Instructions to follow: Could the data below be copied exactly, minus the pictures?

Data to examine:
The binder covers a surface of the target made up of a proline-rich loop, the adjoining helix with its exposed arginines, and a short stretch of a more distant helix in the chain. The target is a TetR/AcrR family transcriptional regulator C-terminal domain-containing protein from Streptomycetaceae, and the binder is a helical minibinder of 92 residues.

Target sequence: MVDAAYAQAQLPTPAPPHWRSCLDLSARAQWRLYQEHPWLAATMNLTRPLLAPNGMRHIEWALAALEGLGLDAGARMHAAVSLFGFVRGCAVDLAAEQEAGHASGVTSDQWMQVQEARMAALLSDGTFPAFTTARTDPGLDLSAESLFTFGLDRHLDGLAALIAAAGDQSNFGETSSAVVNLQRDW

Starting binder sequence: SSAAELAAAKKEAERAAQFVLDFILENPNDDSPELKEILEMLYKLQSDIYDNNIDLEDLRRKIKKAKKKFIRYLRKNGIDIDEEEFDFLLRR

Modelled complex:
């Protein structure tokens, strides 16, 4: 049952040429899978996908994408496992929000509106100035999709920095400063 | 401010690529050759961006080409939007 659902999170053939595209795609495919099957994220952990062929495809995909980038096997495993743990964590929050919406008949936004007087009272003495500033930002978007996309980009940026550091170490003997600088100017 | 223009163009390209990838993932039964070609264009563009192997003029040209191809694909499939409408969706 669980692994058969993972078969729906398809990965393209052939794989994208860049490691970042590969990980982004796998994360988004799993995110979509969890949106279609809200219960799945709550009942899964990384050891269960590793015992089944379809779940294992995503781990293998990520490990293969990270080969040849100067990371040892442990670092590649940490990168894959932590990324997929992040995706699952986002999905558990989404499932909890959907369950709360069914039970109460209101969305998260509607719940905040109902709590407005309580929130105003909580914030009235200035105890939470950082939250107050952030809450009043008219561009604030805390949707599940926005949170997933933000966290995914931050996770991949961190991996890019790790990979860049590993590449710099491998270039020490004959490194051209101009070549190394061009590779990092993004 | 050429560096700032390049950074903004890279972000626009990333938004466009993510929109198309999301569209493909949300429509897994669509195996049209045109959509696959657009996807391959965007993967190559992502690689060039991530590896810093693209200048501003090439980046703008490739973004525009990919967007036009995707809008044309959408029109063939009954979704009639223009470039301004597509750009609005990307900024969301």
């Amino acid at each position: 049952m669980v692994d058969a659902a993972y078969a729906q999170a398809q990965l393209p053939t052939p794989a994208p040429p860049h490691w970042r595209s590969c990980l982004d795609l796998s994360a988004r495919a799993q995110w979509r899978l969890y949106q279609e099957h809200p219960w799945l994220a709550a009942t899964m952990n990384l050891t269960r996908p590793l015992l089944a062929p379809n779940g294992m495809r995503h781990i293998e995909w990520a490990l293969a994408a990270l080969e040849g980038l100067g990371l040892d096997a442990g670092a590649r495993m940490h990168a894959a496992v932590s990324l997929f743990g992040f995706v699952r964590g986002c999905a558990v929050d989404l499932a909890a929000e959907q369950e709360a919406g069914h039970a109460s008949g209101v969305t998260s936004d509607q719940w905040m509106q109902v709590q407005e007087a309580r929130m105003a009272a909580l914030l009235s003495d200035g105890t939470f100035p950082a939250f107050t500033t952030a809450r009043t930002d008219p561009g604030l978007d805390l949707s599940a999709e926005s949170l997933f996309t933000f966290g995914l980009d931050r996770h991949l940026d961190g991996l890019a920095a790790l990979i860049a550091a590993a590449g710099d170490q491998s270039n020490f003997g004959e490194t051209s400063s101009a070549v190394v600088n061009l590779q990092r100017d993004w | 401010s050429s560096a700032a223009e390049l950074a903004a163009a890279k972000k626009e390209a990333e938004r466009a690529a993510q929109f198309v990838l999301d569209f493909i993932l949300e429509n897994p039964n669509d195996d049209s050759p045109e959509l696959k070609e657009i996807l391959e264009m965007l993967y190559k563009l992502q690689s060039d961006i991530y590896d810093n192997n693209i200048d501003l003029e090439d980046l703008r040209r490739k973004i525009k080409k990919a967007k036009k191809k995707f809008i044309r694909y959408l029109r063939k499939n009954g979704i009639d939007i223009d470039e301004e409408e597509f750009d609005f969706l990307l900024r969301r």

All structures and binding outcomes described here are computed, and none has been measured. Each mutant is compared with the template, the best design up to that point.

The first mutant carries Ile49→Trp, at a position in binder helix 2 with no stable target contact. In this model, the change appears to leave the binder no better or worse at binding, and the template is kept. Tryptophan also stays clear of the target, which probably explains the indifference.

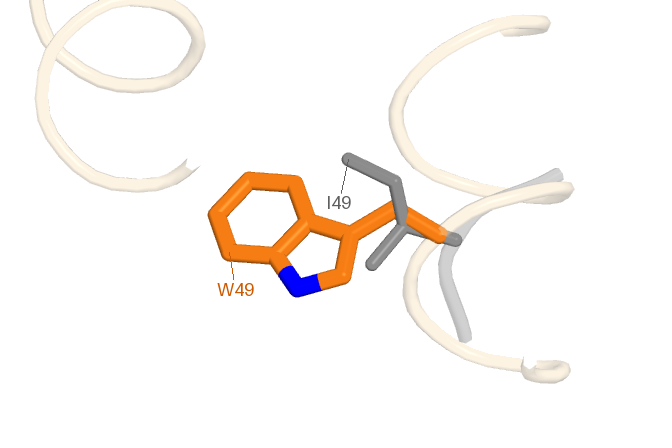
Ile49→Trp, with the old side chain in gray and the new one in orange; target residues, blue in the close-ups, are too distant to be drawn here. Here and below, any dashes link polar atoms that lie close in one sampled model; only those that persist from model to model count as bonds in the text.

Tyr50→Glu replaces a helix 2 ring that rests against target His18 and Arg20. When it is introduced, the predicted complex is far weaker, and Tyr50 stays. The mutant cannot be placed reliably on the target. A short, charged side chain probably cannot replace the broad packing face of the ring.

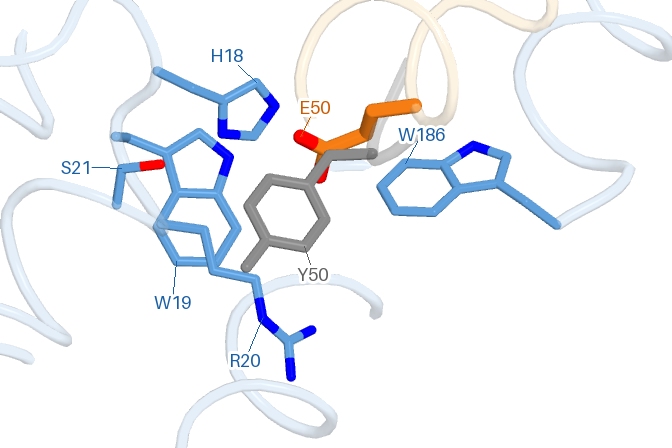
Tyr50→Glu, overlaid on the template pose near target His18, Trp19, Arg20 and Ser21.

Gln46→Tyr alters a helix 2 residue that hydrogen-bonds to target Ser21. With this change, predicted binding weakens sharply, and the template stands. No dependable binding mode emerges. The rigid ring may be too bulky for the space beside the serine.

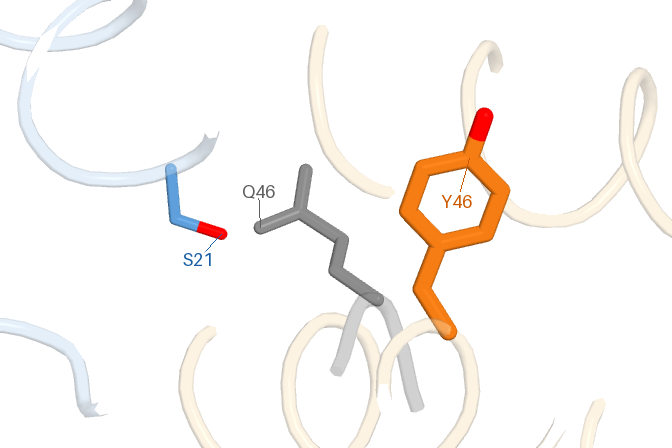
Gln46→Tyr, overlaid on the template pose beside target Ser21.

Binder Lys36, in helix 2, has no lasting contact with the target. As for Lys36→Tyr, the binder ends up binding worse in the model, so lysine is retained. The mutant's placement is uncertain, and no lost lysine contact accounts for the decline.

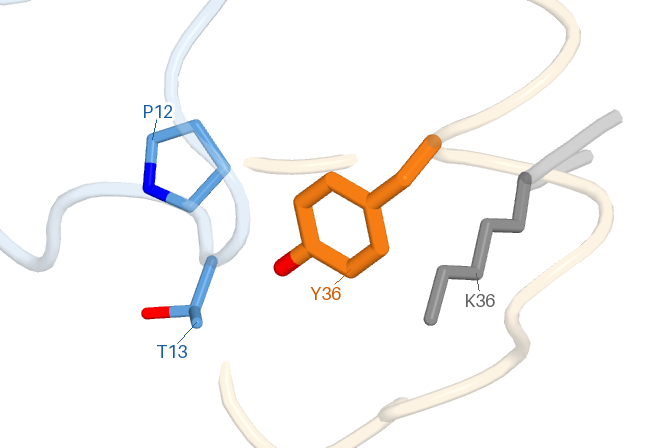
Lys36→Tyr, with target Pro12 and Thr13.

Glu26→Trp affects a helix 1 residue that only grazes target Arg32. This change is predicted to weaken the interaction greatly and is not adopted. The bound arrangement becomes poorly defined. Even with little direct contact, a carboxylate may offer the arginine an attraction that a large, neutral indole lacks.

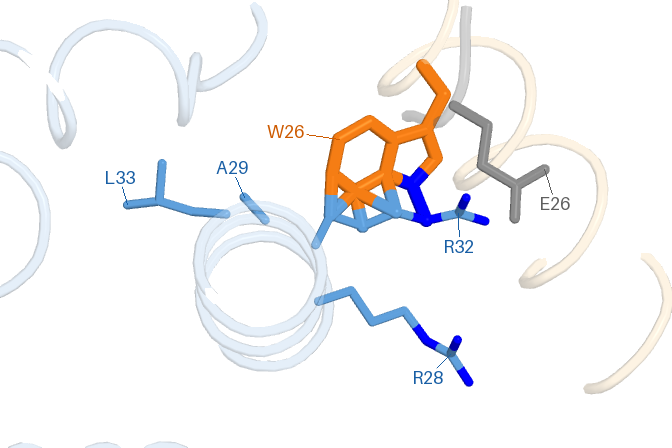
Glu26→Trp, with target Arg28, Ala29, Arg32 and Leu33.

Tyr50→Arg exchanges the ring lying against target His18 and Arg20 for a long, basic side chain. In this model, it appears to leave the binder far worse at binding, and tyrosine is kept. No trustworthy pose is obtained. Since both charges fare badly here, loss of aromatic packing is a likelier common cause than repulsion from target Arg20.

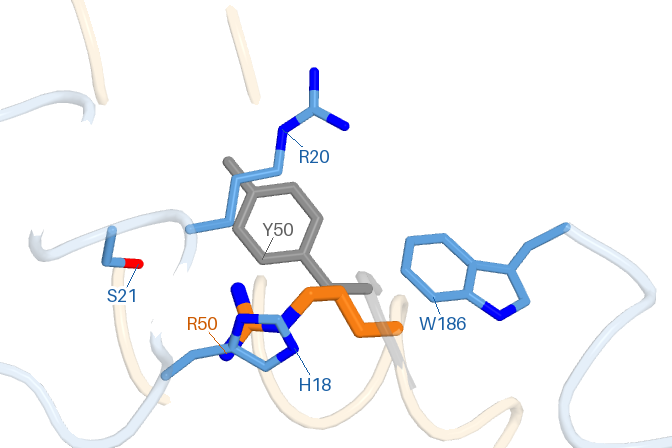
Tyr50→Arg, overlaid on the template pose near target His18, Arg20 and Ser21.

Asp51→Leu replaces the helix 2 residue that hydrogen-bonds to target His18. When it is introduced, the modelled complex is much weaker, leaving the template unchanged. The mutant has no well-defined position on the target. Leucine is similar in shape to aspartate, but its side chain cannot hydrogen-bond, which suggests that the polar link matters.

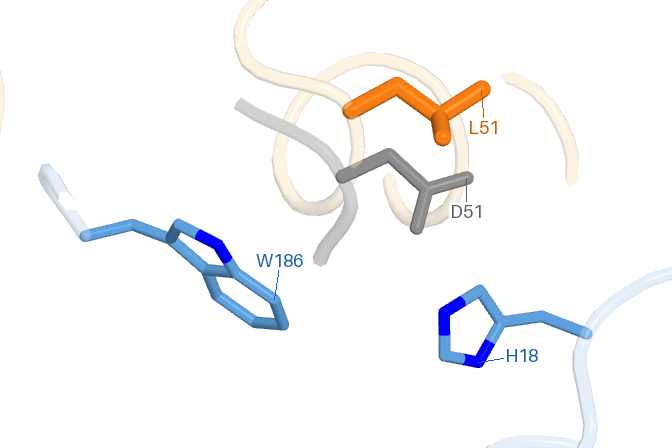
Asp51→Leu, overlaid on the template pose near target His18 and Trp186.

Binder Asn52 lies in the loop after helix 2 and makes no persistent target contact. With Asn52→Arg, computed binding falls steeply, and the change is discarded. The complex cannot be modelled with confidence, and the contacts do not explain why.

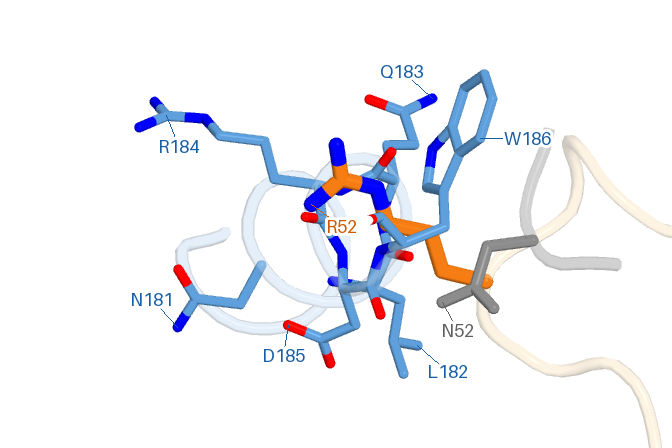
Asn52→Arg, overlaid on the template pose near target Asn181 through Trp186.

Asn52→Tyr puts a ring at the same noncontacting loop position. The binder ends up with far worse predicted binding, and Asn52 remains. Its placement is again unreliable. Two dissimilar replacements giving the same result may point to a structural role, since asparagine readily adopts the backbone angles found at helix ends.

Solved problem:
The binder covers a surface of the target made up of a proline-rich loop, the adjoining helix with its exposed arginines, and a short stretch of a more distant helix in the chain. The target is a TetR/AcrR family transcriptional regulator C-terminal domain-containing protein from Streptomycetaceae, and the binder is a helical minibinder of 92 residues.

Target sequence: MVDAAYAQAQLPTPAPPHWRSCLDLSARAQWRLYQEHPWLAATMNLTRPLLAPNGMRHIEWALAALEGLGLDAGARMHAAVSLFGFVRGCAVDLAAEQEAGHASGVTSDQWMQVQEARMAALLSDGTFPAFTTARTDPGLDLSAESLFTFGLDRHLDGLAALIAAAGDQSNFGETSSAVVNLQRDW

Starting binder sequence: SSAAELAAAKKEAERAAQFVLDFILENPNDDSPELKEILEMLYKLQSDIYDNNIDLEDLRRKIKKAKKKFIRYLRKNGIDIDEEEFDFLLRR

Modelled complex:
């Protein structure tokens, strides 16, 4: 049952040429899978996908994408496992929000509106100035999709920095400063 | 401010690529050759961006080409939007 659902999170053939595209795609495919099957994220952990062929495809995909980038096997495993743990964590929050919406008949936004007087009272003495500033930002978007996309980009940026550091170490003997600088100017 | 223009163009390209990838993932039964070609264009563009192997003029040209191809694909499939409408969706 669980692994058969993972078969729906398809990965393209052939794989994208860049490691970042590969990980982004796998994360988004799993995110979509969890949106279609809200219960799945709550009942899964990384050891269960590793015992089944379809779940294992995503781990293998990520490990293969990270080969040849100067990371040892442990670092590649940490990168894959932590990324997929992040995706699952986002999905558990989404499932909890959907369950709360069914039970109460209101969305998260509607719940905040109902709590407005309580929130105003909580914030009235200035105890939470950082939250107050952030809450009043008219561009604030805390949707599940926005949170997933933000966290995914931050996770991949961190991996890019790790990979860049590993590449710099491998270039020490004959490194051209101009070549190394061009590779990092993004 | 050429560096700032390049950074903004890279972000626009990333938004466009993510929109198309999301569209493909949300429509897994669509195996049209045109959509696959657009996807391959965007993967190559992502690689060039991530590896810093693209200048501003090439980046703008490739973004525009990919967007036009995707809008044309959408029109063939009954979704009639223009470039301004597509750009609005990307900024969301």
């Amino acid at each position: 049952m669980v692994d058969a659902a993972y078969a729906q999170a398809q990965l393209p053939t052939p794989a994208p040429p860049h490691w970042r595209s590969c990980l982004d795609l796998s994360a988004r495919a799993q995110w979509r899978l969890y949106q279609e099957h809200p219960w799945l994220a709550a009942t899964m952990n990384l050891t269960r996908p590793l015992l089944a062929p379809n779940g294992m495809r995503h781990i293998e995909w990520a490990l293969a994408a990270l080969e040849g980038l100067g990371l040892d096997a442990g670092a590649r495993m940490h990168a894959a496992v932590s990324l997929f743990g992040f995706v699952r964590g986002c999905a558990v929050d989404l499932a909890a929000e959907q369950e709360a919406g069914h039970a109460s008949g209101v969305t998260s936004d509607q719940w905040m509106q109902v709590q407005e007087a309580r929130m105003a009272a909580l914030l009235s003495d200035g105890t939470f100035p950082a939250f107050t500033t952030a809450r009043t930002d008219p561009g604030l978007d805390l949707s599940a999709e926005s949170l997933f996309t933000f966290g995914l980009d931050r996770h991949l940026d961190g991996l890019a920095a790790l990979i860049a550091a590993a590449g710099d170490q491998s270039n020490f003997g004959e490194t051209s400063s101009a070549v190394v600088n061009l590779q990092r100017d993004w | 401010s050429s560096a700032a223009e390049l950074a903004a163009a890279k972000k626009e390209a990333e938004r466009a690529a993510q929109f198309v990838l999301d569209f493909i993932l949300e429509n897994p039964n669509d195996d049209s050759p045109e959509l696959k070609e657009i996807l391959e264009m965007l993967y190559k563009l992502q690689s060039d961006i991530y590896d810093n192997n693209i200048d501003l003029e090439d980046l703008r040209r490739k973004i525009k080409k990919a967007k036009k191809k995707f809008i044309r694909y959408l029109r063939k499939n009954g979704i009639d939007i223009d470039e301004e409408e597509f750009d609005f969706l990307l900024r969301r």

All structures and binding outcomes described here are computed, and none has been measured. Each mutant is compared with the template, the best design up to that point.

The first mutant carries Ile49→Trp, at a position in binder helix 2 with no stable target contact. In this model, the change appears to leave the binder no better or worse at binding, and the template is kept. Tryptophan also stays clear of the target, which probably explains the indifference.

Ile49→Trp, with the old side chain in gray and the new one in orange; target residues, blue in the close-ups, are too distant to be drawn here. Here and below, any dashes link polar atoms that lie close in one sampled model; only those that persist from model to model count as bonds in the text.

Tyr50→Glu replaces a helix 2 ring that rests against target His18 and Arg20. When it is introduced, the predicted complex is far weaker, and Tyr50 stays. The mutant cannot be placed reliably on the target. A short, charged side chain probably cannot replace the broad packing face of the ring.

Tyr50→Glu, overlaid on the template pose near target His18, Trp19, Arg20 and Ser21.

Gln46→Tyr alters a helix 2 residue that hydrogen-bonds to target Ser21. With this change, predicted binding weakens sharply, and the template stands. No dependable binding mode emerges. The rigid ring may be too bulky for the space beside the serine.

Gln46→Tyr, overlaid on the template pose beside target Ser21.

Binder Lys36, in helix 2, has no lasting contact with the target. As for Lys36→Tyr, the binder ends up binding worse in the model, so lysine is retained. The mutant's placement is uncertain, and no lost lysine contact accounts for the decline.

Lys36→Tyr, with target Pro12 and Thr13.

Glu26→Trp affects a helix 1 residue that only grazes target Arg32. This change is predicted to weaken the interaction greatly and is not adopted. The bound arrangement becomes poorly defined. Even with little direct contact, a carboxylate may offer the arginine an attraction that a large, neutral indole lacks.

Glu26→Trp, with target Arg28, Ala29, Arg32 and Leu33.

Tyr50→Arg exchanges the ring lying against target His18 and Arg20 for a long, basic side chain. In this model, it appears to leave the binder far worse at binding, and tyrosine is kept. No trustworthy pose is obtained. Since both charges fare badly here, loss of aromatic packing is a likelier common cause than repulsion from target Arg20.

Tyr50→Arg, overlaid on the template pose near target His18, Arg20 and Ser21.

Asp51→Leu replaces the helix 2 residue that hydrogen-bonds to target His18. When it is introduced, the modelled complex is much weaker, leaving the template unchanged. The mutant has no well-defined position on the target. Leucine is similar in shape to aspartate, but its side chain cannot hydrogen-bond, which suggests that the polar link matters.

Asp51→Leu, overlaid on the template pose near target His18 and Trp186.

Binder Asn52 lies in the loop after helix 2 and makes no persistent target contact. With Asn52→Arg, computed binding falls steeply, and the change is discarded. The complex cannot be modelled with confidence, and the contacts do not explain why.

Asn52→Arg, overlaid on the template pose near target Asn181 through Trp186.

Asn52→Tyr puts a ring at the same noncontacting loop position. The binder ends up with far worse predicted binding, and Asn52 remains. Its placement is again unreliable. Two dissimilar replacements giving the same result may point to a structural role, since asparagine readily adopts the backbone angles found at helix ends.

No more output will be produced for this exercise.